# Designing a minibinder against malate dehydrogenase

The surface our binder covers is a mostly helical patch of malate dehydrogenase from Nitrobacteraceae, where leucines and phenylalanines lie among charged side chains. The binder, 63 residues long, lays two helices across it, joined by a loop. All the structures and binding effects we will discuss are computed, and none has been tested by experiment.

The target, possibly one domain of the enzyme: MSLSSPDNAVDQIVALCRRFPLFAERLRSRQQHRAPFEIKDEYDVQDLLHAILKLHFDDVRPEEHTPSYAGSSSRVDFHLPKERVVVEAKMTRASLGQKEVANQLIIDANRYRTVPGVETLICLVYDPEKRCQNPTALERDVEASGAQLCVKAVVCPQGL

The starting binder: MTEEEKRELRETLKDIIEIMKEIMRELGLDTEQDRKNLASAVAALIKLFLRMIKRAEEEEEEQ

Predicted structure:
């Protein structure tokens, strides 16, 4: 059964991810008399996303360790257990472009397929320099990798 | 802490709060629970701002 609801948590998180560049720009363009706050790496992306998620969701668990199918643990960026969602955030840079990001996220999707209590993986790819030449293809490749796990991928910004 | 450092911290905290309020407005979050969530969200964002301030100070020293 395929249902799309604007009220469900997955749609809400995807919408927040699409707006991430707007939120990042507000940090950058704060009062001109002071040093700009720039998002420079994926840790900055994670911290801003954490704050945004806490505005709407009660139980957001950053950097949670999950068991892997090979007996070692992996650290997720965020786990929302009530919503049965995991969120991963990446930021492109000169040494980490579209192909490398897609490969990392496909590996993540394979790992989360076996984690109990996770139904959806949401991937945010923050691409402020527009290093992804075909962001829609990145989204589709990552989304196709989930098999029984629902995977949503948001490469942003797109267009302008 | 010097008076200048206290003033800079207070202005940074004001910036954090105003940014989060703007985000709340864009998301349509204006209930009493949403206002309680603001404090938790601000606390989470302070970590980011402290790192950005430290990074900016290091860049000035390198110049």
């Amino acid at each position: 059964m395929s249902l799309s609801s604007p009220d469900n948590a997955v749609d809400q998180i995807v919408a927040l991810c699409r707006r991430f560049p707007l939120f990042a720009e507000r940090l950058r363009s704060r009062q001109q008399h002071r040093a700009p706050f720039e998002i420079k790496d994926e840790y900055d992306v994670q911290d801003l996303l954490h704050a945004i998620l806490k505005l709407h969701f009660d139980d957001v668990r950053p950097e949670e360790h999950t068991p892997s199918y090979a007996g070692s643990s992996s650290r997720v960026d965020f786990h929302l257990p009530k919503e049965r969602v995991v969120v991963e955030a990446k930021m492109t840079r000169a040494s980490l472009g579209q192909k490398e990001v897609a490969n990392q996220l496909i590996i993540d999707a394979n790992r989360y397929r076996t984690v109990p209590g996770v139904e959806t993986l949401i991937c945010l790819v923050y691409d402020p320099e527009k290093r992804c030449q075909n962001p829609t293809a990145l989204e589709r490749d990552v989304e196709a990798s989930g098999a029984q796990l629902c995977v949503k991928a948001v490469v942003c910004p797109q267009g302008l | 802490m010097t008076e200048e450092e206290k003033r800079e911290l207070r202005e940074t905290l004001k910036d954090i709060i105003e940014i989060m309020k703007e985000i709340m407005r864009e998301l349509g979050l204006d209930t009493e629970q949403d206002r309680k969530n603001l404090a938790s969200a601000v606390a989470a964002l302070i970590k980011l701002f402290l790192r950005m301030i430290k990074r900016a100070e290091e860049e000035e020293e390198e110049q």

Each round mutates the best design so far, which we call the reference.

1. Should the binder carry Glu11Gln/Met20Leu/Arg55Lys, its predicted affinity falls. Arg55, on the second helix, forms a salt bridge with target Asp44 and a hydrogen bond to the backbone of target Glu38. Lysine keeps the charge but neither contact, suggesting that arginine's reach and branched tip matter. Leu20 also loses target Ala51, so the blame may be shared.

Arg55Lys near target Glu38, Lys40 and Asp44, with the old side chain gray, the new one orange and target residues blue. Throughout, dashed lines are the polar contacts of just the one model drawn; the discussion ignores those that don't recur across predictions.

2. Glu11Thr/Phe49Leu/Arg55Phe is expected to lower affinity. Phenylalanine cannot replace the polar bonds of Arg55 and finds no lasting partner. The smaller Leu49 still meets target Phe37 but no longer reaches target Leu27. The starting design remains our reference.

TASK OBJECTIVE - Filter the listing down to the lines holding the word "residues", and return those.

RESULT BELOW -
The surface our binder covers is a mostly helical patch of malate dehydrogenase from Nitrobacteraceae, where leucines and phenylalanines lie among charged side chains. The binder, 63 residues long, lays two helices across it, joined by a loop. All the structures and binding effects we will discuss are computed, and none has been tested by experiment.
Arg55Lys near target Glu38, Lys40 and Asp44, with the old side chain gray, the new one orange and target residues blue. Throughout, dashed lines are the polar contacts of just the one model drawn; the discussion ignores those that don't recur across predictions.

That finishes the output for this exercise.